Stored dataset items
= = = = = = =
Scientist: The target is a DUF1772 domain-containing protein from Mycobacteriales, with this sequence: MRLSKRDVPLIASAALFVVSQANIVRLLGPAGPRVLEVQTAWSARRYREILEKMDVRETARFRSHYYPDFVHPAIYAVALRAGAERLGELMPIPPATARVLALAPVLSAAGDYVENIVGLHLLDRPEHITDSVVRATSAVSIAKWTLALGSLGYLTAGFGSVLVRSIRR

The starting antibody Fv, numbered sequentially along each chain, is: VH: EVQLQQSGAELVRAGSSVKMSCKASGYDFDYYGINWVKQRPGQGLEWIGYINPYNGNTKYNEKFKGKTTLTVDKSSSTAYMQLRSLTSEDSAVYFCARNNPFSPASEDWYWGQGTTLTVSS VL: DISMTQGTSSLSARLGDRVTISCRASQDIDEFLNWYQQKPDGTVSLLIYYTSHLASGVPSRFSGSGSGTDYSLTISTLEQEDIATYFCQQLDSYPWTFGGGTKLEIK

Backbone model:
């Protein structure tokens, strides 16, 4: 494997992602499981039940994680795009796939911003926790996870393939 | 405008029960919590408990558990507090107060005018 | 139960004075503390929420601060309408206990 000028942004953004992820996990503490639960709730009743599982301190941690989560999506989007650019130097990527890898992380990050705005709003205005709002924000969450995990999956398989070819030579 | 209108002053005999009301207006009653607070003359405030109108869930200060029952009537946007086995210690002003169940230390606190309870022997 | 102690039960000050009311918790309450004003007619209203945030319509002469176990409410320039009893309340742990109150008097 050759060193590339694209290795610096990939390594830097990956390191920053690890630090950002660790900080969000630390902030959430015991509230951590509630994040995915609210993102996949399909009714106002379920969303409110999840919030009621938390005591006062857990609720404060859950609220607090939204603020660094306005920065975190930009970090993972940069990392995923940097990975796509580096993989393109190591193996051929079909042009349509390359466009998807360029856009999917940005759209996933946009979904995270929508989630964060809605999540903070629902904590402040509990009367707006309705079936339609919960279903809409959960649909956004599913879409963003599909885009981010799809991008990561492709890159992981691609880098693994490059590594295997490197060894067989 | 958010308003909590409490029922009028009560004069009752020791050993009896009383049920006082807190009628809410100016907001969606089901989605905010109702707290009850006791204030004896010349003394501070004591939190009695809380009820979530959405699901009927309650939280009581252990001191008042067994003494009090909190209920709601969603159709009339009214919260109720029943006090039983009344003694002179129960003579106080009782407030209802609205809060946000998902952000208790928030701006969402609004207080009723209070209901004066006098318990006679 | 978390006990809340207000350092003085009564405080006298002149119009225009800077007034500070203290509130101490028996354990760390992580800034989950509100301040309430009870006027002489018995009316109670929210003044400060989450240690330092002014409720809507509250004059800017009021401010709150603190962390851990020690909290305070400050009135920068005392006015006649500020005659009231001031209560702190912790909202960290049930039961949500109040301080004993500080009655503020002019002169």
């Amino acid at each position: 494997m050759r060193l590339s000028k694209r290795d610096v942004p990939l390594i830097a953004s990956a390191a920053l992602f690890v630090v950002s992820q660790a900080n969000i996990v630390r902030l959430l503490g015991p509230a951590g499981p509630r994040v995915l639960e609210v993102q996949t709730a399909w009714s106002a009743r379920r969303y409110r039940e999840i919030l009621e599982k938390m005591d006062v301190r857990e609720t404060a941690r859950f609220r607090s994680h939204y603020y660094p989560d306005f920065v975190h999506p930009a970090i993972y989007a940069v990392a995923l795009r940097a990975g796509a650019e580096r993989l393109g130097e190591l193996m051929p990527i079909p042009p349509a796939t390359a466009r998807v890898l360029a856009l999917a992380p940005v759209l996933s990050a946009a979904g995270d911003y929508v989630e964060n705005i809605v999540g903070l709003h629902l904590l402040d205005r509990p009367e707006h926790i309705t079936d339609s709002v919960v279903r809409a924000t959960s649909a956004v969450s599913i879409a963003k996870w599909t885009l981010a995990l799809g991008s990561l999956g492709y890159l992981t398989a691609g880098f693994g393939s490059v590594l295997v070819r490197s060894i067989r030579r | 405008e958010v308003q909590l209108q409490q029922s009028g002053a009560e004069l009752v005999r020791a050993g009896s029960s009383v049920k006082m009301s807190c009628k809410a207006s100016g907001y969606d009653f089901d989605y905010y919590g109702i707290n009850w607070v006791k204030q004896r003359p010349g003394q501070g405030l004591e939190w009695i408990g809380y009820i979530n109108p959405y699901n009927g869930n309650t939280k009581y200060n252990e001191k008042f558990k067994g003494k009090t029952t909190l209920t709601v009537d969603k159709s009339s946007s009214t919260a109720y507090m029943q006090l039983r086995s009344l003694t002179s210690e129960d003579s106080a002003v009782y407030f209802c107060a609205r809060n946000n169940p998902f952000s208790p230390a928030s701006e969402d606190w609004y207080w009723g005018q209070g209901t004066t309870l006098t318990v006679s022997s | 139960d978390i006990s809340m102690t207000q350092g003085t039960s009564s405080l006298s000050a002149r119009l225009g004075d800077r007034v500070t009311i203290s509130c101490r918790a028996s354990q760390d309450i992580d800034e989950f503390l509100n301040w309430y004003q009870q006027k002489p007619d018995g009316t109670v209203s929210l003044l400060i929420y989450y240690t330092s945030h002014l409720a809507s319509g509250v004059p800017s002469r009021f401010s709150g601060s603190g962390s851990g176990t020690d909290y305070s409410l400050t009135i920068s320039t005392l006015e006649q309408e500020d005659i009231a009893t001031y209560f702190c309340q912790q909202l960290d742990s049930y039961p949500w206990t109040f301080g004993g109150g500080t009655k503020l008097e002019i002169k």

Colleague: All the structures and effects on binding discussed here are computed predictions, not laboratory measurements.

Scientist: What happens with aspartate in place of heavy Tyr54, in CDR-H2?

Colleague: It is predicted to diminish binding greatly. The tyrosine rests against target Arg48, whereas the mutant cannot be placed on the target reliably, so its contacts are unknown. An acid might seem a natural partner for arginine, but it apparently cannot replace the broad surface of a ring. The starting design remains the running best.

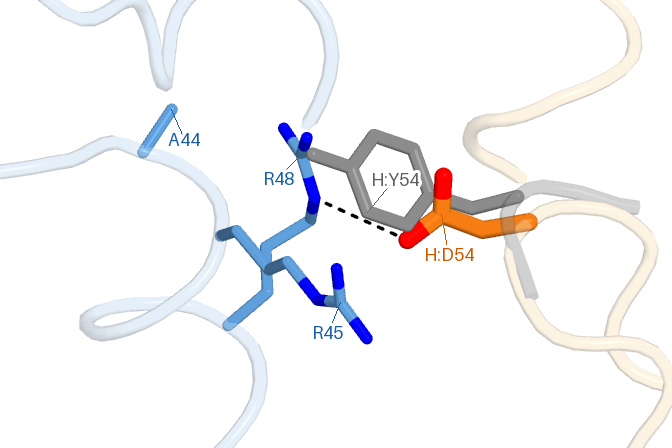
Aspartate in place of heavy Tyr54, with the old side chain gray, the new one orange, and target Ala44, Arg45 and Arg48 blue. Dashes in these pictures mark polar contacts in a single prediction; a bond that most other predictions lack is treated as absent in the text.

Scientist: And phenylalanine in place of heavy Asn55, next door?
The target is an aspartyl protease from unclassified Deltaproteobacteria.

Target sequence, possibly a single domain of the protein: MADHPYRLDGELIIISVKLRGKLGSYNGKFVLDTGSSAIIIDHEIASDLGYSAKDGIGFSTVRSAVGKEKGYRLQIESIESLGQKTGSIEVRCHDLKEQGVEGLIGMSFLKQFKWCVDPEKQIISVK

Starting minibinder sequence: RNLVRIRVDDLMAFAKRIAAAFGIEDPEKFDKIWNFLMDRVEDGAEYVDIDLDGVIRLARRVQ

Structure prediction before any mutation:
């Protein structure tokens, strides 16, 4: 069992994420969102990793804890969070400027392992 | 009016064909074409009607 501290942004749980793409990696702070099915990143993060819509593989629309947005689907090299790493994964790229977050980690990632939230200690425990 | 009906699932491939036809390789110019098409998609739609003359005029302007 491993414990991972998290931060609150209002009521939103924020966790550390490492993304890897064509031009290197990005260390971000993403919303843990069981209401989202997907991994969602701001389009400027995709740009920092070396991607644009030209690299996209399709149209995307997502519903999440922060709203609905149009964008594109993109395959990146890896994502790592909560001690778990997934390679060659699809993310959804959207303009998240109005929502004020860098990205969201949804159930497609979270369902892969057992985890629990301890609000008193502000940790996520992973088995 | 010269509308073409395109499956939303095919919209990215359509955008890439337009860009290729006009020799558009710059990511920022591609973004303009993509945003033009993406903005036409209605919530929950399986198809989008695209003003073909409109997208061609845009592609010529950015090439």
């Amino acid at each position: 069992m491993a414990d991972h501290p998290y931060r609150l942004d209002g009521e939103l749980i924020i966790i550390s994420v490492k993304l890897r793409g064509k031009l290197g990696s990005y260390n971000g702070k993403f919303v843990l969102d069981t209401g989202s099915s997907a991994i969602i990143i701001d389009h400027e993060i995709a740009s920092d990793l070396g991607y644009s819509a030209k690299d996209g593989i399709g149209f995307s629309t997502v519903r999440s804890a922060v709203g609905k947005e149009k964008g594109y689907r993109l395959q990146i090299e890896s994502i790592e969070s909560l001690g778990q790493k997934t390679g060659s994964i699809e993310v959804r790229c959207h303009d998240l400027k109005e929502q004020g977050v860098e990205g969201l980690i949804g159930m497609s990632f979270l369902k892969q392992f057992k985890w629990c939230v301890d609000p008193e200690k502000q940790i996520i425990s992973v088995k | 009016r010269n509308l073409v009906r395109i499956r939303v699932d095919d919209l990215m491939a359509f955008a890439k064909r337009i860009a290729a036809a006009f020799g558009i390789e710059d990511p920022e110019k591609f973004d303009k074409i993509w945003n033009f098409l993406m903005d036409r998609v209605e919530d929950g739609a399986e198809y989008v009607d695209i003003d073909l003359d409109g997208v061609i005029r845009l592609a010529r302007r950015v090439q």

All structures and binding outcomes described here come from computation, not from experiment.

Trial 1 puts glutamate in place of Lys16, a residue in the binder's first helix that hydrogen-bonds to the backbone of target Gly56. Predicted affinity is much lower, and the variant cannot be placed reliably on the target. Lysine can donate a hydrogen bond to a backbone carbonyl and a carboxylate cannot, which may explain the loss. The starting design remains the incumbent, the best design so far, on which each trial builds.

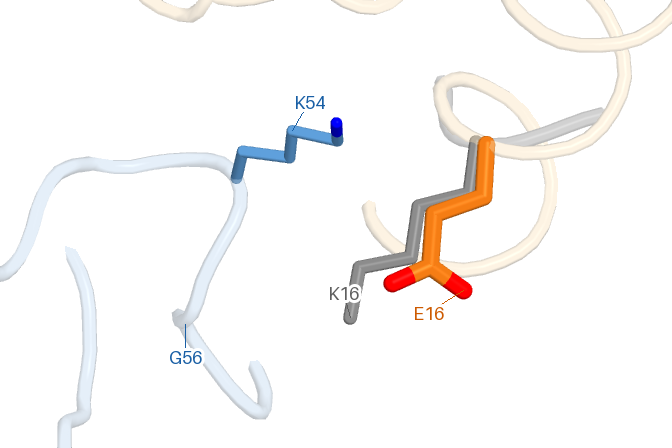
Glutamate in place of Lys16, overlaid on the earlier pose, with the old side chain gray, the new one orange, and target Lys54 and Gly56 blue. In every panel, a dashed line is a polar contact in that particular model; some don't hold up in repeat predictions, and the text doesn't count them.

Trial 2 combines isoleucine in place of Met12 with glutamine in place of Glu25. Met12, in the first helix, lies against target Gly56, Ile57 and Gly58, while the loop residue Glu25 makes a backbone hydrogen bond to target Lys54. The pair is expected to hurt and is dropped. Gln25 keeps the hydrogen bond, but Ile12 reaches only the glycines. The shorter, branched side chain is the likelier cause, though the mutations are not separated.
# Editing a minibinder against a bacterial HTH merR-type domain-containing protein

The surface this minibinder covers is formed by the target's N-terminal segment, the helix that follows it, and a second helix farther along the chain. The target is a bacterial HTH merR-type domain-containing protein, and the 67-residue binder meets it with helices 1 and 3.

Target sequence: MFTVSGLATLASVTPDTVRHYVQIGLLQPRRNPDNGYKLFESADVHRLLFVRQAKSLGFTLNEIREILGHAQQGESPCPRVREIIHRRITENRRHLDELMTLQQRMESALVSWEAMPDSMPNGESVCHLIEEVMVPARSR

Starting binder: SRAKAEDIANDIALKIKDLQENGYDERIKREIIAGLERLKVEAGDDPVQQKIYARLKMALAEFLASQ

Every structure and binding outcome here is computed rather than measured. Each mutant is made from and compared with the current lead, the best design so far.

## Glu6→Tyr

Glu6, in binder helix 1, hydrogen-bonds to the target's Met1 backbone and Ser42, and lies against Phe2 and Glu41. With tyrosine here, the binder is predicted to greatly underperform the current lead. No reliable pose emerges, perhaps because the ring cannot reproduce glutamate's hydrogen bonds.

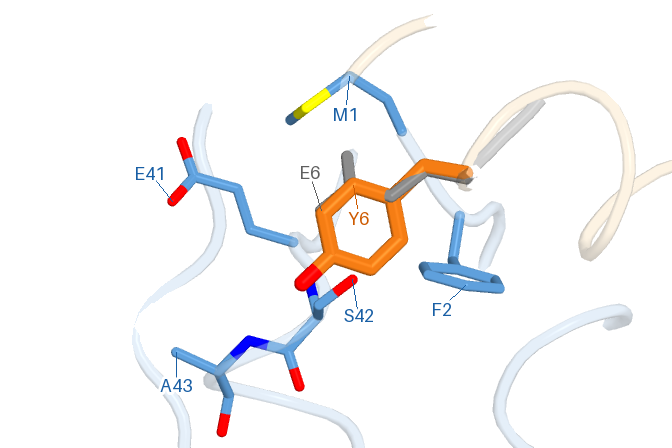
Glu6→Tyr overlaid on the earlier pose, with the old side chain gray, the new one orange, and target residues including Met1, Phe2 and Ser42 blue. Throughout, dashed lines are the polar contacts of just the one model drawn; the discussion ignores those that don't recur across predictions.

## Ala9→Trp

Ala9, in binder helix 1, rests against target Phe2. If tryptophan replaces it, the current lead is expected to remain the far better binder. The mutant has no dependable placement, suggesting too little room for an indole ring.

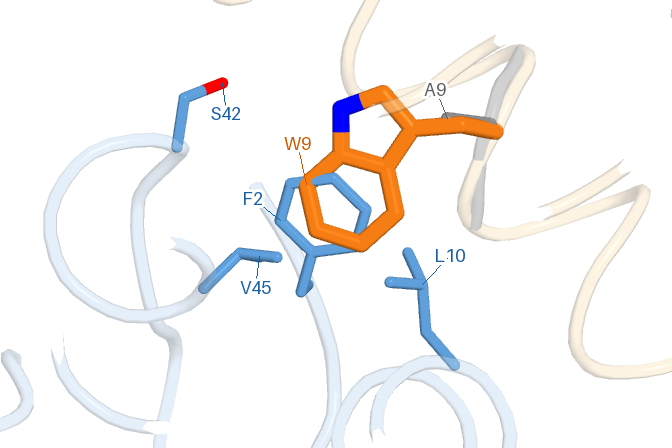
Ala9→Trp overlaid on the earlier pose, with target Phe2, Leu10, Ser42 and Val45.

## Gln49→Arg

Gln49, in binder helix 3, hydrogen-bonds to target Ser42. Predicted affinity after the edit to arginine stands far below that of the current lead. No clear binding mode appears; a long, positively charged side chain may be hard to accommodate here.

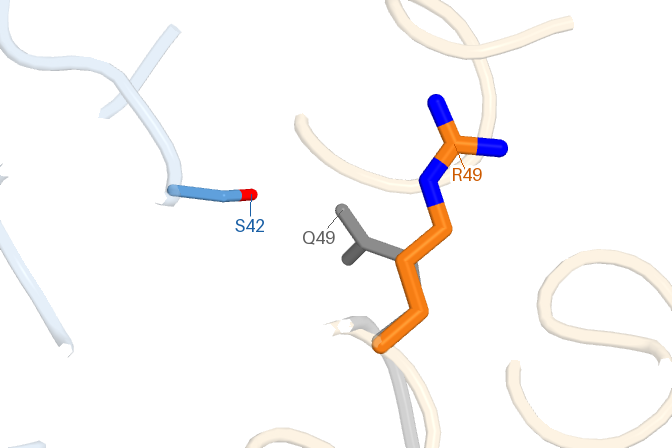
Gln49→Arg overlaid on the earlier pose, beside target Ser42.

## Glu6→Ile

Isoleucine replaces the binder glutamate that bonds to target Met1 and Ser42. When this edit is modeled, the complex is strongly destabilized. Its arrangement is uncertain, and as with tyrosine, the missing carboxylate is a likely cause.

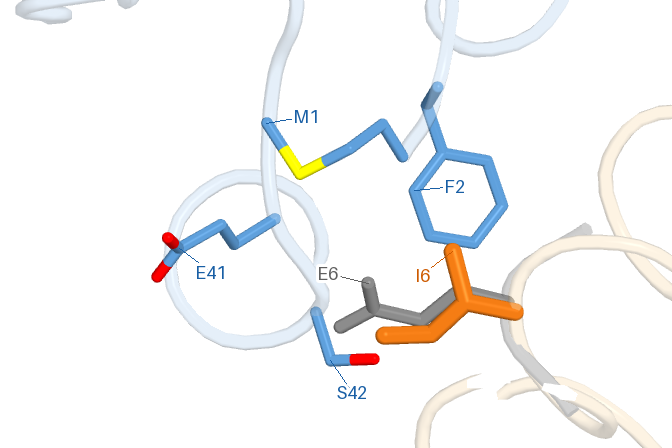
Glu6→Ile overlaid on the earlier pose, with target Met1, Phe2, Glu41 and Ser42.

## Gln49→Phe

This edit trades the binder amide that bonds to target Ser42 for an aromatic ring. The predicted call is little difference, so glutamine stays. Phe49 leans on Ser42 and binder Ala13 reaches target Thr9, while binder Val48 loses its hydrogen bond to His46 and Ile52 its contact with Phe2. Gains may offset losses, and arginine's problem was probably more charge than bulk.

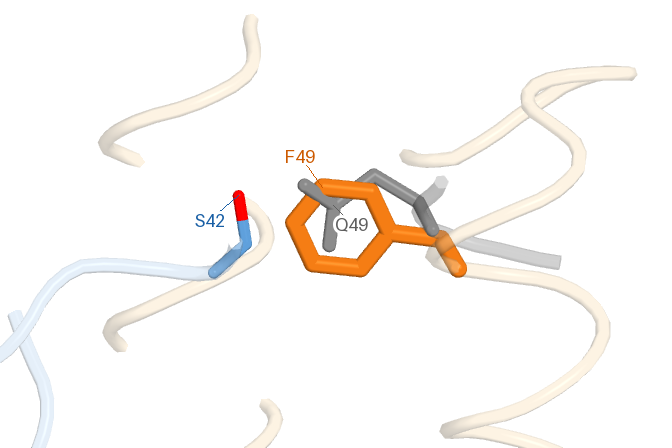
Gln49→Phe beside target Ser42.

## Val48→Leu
= = = = = = =
▸ AIM OF THE EXERCISE
In the records above, how many lines hold the string "beside"? Respond with that number only.

▸ ANSWER AREA
2